An interesting question was posed in my daily chatroom. It has caused much debate. At first I thought it wouldn’t work, but as I heard some arguments the other way, I changed my mind, and the more I think about the more sure I am that it will indeed work.
A plane is standing on a runway that can move (some sort of band conveyer). The plane moves in one direction, while the conveyer moves in the opposite direction. This conveyer has a control system that tracks the plane speed and tunes the speed of the conveyer to be exactly the same (but in the opposite direction). Can the plane take off?
The site I was originally pointed to is an airplane-related forum. The topic has a LOT of discussion.
After I wrote what you find below, I took a look at this page. It basically says what I did.
It’s my position that the plane will take off, a position not shared by many, even after having it explained thoroughly. Here’s my explanation about why it will take off:
Let’s presume that takeoff speed for this airplane is 100 miles per hour and the wheels have been over-engineered to safely roll at 250 miles per hour. The tire tread is excellent and the axles have very low friction. The wheels are free-spinning, the brakes are not applied, and the plane is not being held in place by any physical tether. If we can’t assume these things, the scenario is impossible even in fantasy and not worth considering.
When the engines are fired up, the plane begins to move forward, which causes the wheels to turn. Let’s say for ease of thinking that a plane on a normal runway will be going 1 mile per hour at 1 nanosecond after thrust is applied. This means that at T plus 1 nanosecond, the rolling speed of the wheel is 1 mile per hour.
The belt is going to match this speed as quickly as it can. Let’s assume that this only takes one nanosecond to happen. So, our little scenario is sitting at T plus 2 nanoseconds. The distance that the plane has moved forward is virtually immeasurable. It works out to 0.0000000176 inches.
In this instant, the speed of the wheels relative to solid ground is 1 mile per hour. The speed of the conveyor belt, rolling towards the rear of the plane, is also 1 mile per hour.

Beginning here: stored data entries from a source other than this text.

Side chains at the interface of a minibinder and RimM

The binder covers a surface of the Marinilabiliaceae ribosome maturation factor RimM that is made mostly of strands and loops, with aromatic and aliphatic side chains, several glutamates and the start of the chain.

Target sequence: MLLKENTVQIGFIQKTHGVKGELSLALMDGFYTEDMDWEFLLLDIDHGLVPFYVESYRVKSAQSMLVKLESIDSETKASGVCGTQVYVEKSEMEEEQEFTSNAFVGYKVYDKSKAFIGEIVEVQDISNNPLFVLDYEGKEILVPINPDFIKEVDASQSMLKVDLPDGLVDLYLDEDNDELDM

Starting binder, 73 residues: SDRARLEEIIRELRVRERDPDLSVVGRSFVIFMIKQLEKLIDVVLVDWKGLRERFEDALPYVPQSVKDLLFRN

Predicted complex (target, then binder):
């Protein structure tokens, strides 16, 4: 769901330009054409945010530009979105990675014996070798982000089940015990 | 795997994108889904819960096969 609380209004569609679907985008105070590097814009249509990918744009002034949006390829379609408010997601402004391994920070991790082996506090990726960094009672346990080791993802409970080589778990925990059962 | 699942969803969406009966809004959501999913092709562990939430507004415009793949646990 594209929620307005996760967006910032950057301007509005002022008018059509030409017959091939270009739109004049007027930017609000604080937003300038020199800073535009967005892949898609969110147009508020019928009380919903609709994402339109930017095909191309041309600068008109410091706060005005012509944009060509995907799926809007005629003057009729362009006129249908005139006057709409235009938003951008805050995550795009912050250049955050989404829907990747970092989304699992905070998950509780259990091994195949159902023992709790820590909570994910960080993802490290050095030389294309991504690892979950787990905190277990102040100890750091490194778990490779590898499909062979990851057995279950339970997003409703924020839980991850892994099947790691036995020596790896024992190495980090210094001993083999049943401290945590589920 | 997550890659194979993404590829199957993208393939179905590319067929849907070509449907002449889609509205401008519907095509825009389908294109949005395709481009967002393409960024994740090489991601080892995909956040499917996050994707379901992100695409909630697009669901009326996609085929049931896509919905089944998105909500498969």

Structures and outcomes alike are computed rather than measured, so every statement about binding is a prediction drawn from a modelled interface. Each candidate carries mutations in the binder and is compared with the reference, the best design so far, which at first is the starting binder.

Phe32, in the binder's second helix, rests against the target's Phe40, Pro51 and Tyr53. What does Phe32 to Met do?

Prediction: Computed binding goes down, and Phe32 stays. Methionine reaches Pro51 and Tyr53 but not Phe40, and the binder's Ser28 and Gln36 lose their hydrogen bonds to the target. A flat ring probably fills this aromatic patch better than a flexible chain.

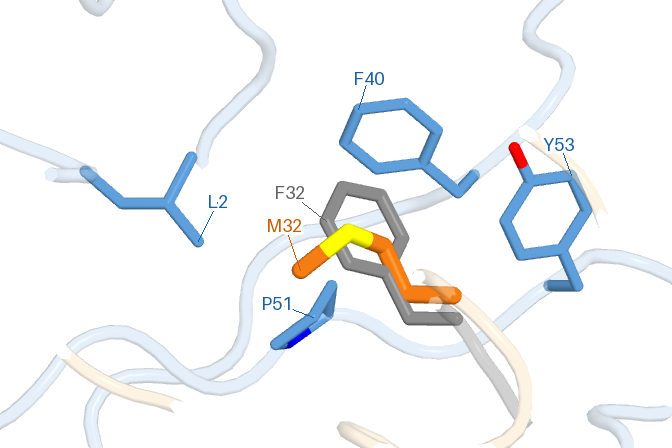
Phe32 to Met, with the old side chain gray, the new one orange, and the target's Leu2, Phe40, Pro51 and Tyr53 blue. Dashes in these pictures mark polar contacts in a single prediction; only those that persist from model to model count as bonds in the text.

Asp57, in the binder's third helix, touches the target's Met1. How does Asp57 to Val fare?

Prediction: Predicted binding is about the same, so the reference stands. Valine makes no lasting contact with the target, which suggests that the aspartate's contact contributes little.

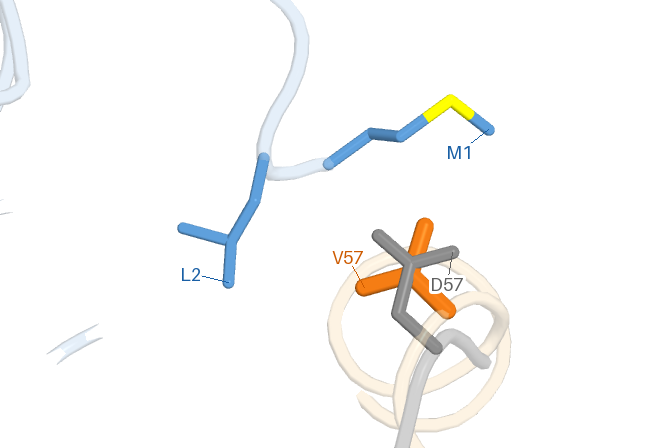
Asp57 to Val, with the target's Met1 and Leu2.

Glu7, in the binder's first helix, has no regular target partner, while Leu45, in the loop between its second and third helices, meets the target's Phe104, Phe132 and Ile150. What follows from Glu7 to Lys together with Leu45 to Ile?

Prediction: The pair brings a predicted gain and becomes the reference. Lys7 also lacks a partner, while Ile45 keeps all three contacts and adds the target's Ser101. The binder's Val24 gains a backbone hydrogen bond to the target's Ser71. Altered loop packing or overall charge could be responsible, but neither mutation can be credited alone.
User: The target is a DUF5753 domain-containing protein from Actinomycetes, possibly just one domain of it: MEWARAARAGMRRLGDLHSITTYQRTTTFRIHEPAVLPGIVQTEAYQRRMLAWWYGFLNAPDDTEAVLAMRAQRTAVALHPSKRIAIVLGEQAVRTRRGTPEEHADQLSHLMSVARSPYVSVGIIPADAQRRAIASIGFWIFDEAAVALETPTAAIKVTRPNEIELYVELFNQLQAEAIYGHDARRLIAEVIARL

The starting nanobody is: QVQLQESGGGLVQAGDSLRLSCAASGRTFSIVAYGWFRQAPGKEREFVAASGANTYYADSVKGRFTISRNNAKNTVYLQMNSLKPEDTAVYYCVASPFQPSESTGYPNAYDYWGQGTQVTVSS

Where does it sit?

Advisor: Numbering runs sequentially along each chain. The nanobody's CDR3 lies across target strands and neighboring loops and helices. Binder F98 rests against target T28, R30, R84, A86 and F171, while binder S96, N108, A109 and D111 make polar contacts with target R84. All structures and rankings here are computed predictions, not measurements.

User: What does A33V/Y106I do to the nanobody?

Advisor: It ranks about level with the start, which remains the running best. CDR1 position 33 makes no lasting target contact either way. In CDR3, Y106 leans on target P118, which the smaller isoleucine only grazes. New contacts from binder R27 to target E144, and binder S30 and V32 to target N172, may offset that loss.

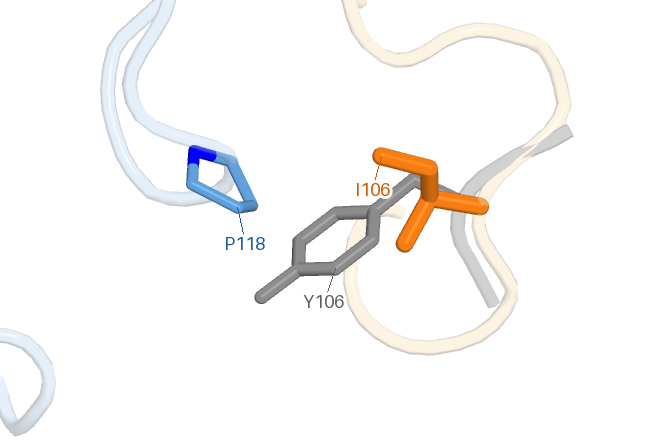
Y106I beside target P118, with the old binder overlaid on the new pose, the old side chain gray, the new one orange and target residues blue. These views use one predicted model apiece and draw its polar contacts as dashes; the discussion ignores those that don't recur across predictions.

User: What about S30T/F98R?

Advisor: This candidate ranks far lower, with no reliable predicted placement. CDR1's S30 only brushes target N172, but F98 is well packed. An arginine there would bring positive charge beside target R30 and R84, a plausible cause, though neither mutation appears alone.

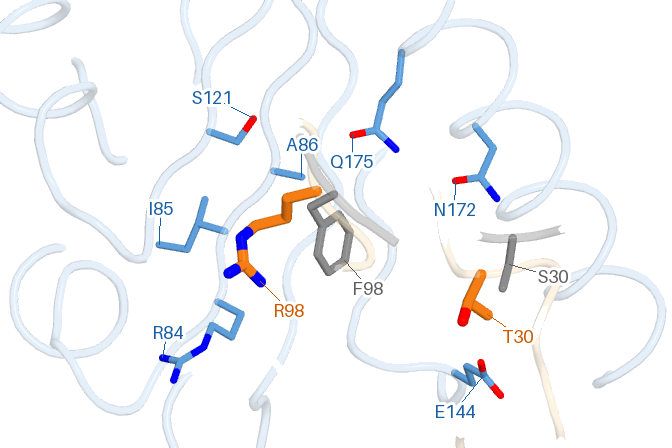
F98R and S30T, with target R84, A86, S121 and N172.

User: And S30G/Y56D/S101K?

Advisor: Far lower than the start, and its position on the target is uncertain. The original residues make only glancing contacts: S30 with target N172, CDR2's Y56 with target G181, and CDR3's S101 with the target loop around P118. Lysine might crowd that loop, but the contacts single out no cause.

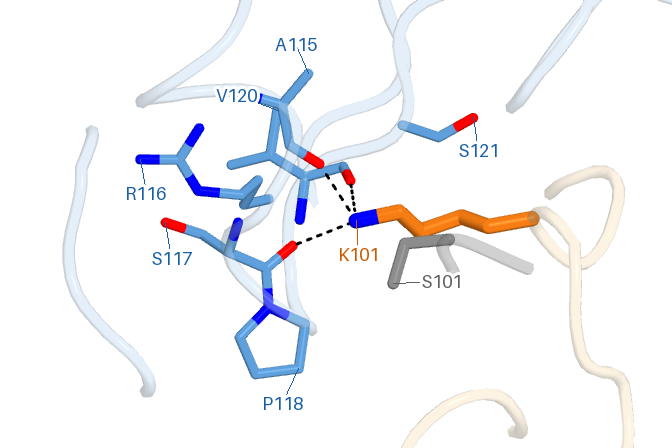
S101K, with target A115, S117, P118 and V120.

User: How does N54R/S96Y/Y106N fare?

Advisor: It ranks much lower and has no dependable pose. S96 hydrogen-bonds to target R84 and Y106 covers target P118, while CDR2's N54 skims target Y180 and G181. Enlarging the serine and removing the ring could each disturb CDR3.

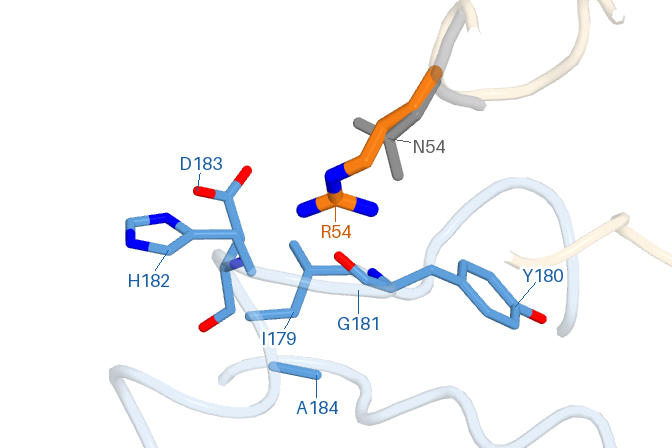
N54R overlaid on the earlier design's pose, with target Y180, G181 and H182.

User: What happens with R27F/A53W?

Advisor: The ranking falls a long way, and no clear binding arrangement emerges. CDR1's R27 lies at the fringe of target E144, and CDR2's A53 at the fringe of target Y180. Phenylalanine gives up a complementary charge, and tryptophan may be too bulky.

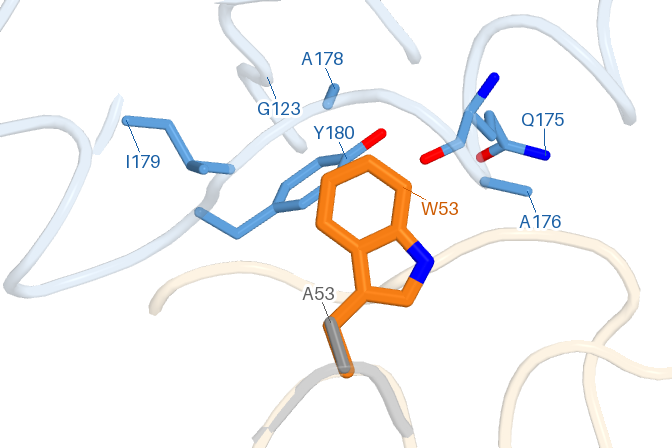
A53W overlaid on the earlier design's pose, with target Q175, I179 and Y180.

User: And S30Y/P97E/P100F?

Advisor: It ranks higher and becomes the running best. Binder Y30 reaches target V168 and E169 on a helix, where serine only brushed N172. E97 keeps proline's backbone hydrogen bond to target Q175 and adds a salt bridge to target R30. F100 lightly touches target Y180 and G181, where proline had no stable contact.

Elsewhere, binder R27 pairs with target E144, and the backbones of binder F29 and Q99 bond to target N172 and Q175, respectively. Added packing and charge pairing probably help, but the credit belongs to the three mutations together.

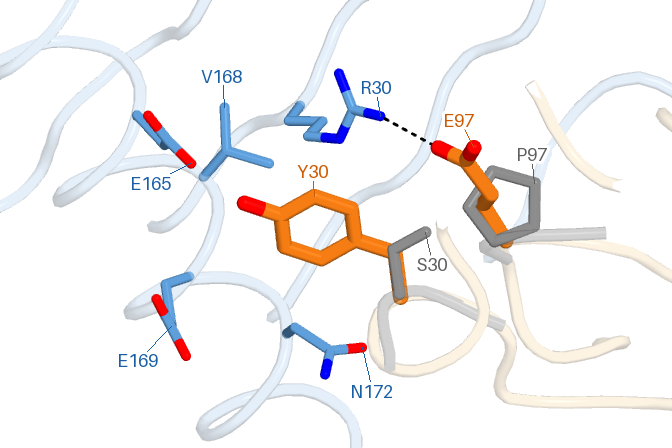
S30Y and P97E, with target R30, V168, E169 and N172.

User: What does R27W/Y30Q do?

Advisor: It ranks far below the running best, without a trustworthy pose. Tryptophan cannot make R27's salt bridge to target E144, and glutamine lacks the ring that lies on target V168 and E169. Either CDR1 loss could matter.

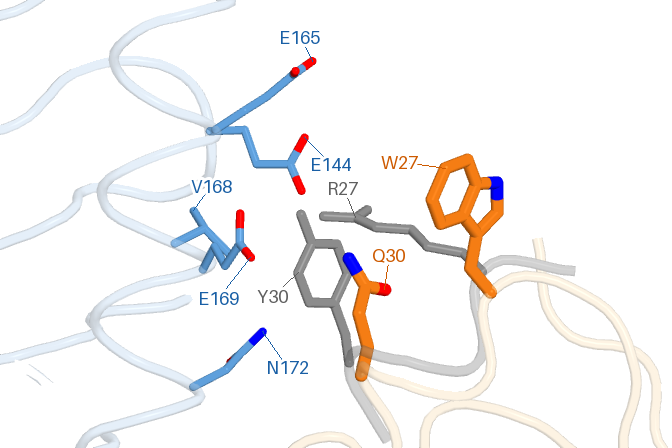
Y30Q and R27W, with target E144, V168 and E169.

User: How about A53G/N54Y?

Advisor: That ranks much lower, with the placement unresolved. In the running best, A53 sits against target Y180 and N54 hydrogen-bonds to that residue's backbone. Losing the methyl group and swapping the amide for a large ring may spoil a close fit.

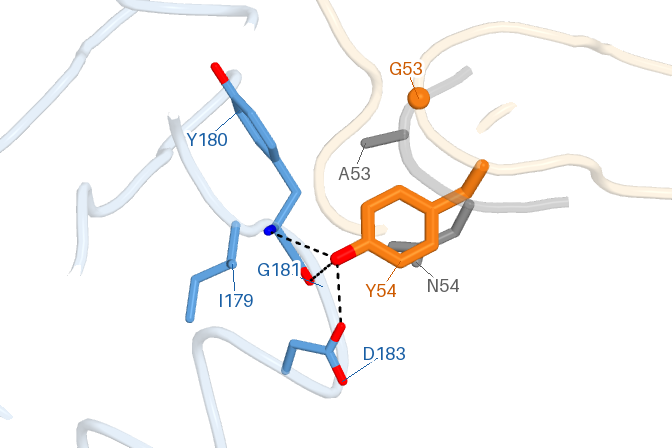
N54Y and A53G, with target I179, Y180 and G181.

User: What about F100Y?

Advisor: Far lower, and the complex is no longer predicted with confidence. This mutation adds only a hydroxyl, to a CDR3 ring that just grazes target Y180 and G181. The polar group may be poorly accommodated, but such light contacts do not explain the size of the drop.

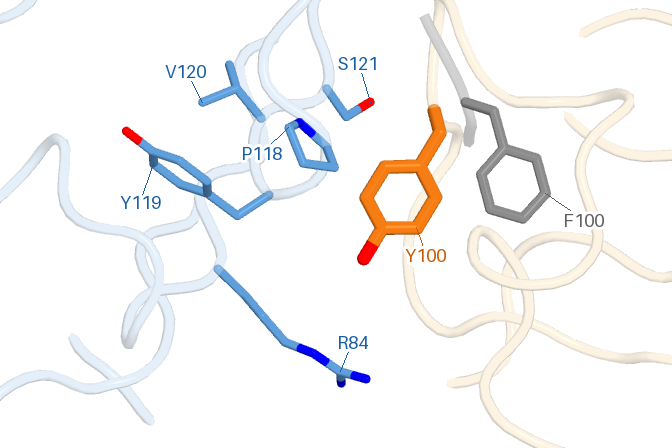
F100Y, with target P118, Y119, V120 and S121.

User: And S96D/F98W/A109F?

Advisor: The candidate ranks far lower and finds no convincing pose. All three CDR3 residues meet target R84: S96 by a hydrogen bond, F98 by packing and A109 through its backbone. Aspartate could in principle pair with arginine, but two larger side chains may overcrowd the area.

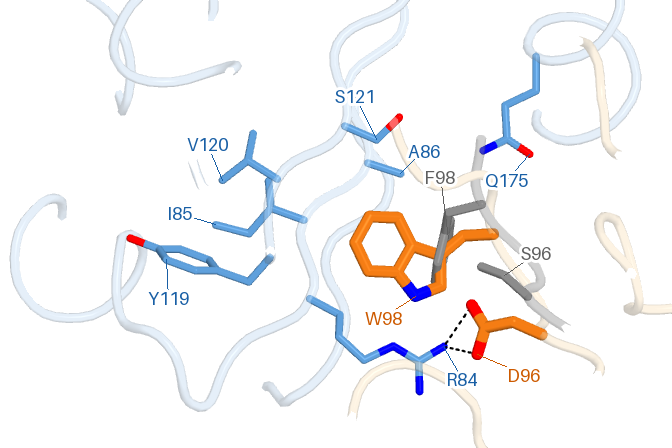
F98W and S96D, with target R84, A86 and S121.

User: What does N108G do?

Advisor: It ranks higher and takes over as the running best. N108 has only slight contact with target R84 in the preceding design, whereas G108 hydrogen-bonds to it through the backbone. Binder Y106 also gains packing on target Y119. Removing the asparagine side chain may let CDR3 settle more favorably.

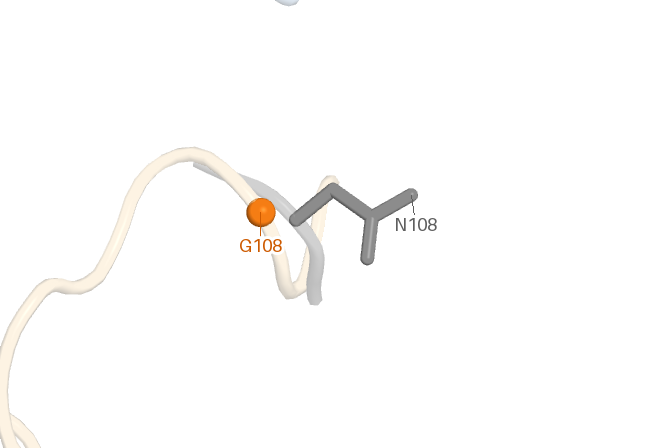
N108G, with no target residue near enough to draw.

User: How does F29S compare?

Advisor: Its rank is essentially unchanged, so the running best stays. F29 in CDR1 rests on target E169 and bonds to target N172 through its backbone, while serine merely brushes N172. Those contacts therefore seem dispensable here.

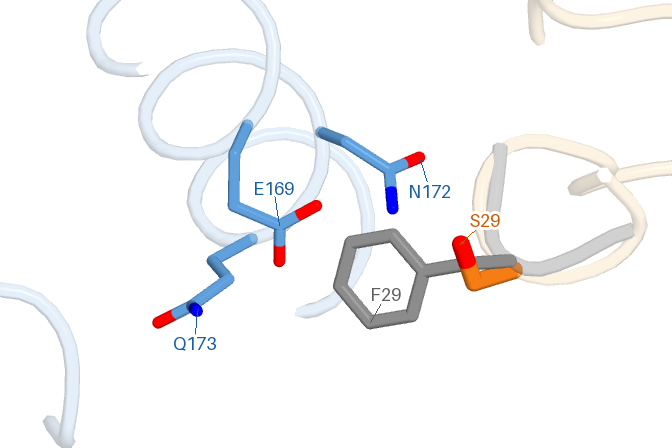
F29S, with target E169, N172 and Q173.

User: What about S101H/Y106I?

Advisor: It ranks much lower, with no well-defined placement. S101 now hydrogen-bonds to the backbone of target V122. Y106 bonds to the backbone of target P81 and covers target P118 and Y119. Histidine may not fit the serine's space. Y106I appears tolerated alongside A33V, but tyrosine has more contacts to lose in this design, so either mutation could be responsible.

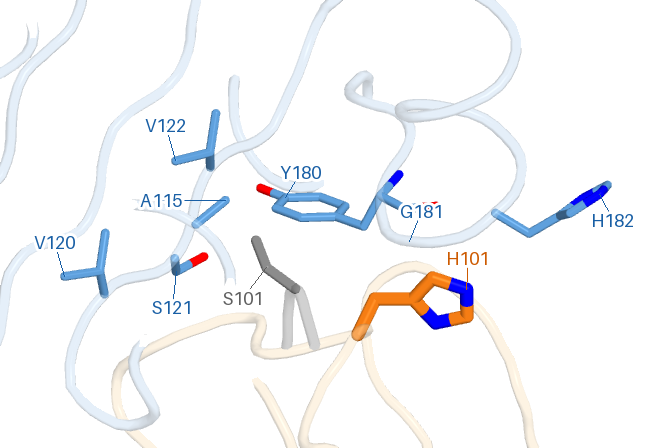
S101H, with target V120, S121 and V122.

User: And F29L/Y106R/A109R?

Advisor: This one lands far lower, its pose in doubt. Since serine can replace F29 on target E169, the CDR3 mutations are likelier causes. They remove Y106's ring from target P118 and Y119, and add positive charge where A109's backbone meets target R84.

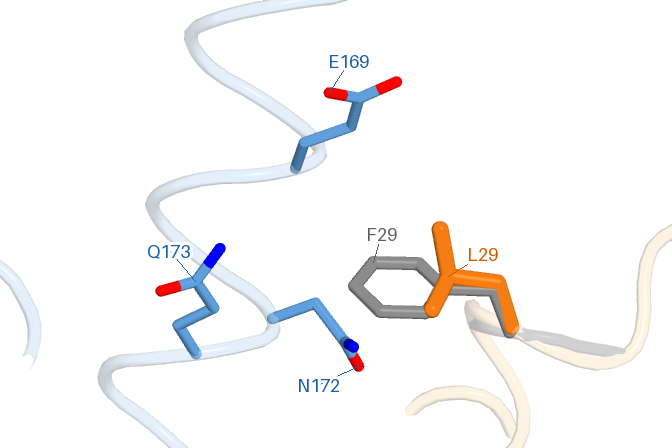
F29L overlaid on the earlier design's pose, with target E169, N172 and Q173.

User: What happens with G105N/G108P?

The total rolling speed of the wheel relative to the conveyor belt surface is found by adding these two values, so it is 2 miles per hour.
What happens next will be determined by the difference between the force acting to push the plane forward and the force acting to push the plane backwards. If this were a car instead of a plane, the motion of the car relative to solid ground would be zero. The overall effect on the car is nullified. The car’s wheels exert a force on the conveyor belt. The conveyor belt simply moves out of the way.
In our airplane example, we have a large force pushing the plane forward – the engines. There is also a force acting in the other direction, but the error that many people make is in assuming that this force is equal to the engines.
The conveyor belt is moving towards the rear of the plane. This motion results in a force acting on the wheels … but what is the effect on the plane as a whole? Remember that we are using very low friction axles, and the wheels are free spinning.
Let’s put our current situation aside and consider another one – a completely unpowered and motionless airplane with the brakes disengaged, sitting on a belt that goes from zero speed to rolling forwards at 50 miles per hour in moments. The only contact the belt has with the airplane is the wheels, which will begin turning. Because the wheels spin freely and have very low-friction axles, and the plane is enormous with enormous inertia, very little of the power will be transmitted to the airplane itself. It will be almost motionless for several moments. It will take a significant and easily measurable amount of time for the airplane to reach 50 miles per hour. In this scenario, there is no other force acting, so over time the very small amount of friction causes the wheels to slow down and the motion of the plane to speed up. Eventually the wheels will not be turning and the plane will be going 50 miles per hour.
The only effect that the conveyor belt motion has on the plane’s body in our initial scenario is a very small amount because of friction in the axles. The net effect is thousands of pounds of thrust applied to the plane’s body – relative to the air, not the conveyor belt. As time passes, the plane will pick up speed, causing an increase in rolling speed, which speeds up the belt. The rolling speed of the tires in relation to the conveyor belt will always be twice the plane’s speed relative to the ground. When the theoretical takeoff speed of 100 MPH is reached, the wheels will be rolling along the belt at 200 MPH, which is less than our theoretical maximum.
There are two key pieces of information to understanding this – the force applied to the plane is not connected in any way to the conveyor belt, and the moving conveyor belt simply spins the wheels faster, barely affecting the plane.
In the real world, the airplane’s wheels might not be able to actually take being run at double takeoff speed, but assuming that’s not a problem, there’s no reason it wouldn’t be able to fly.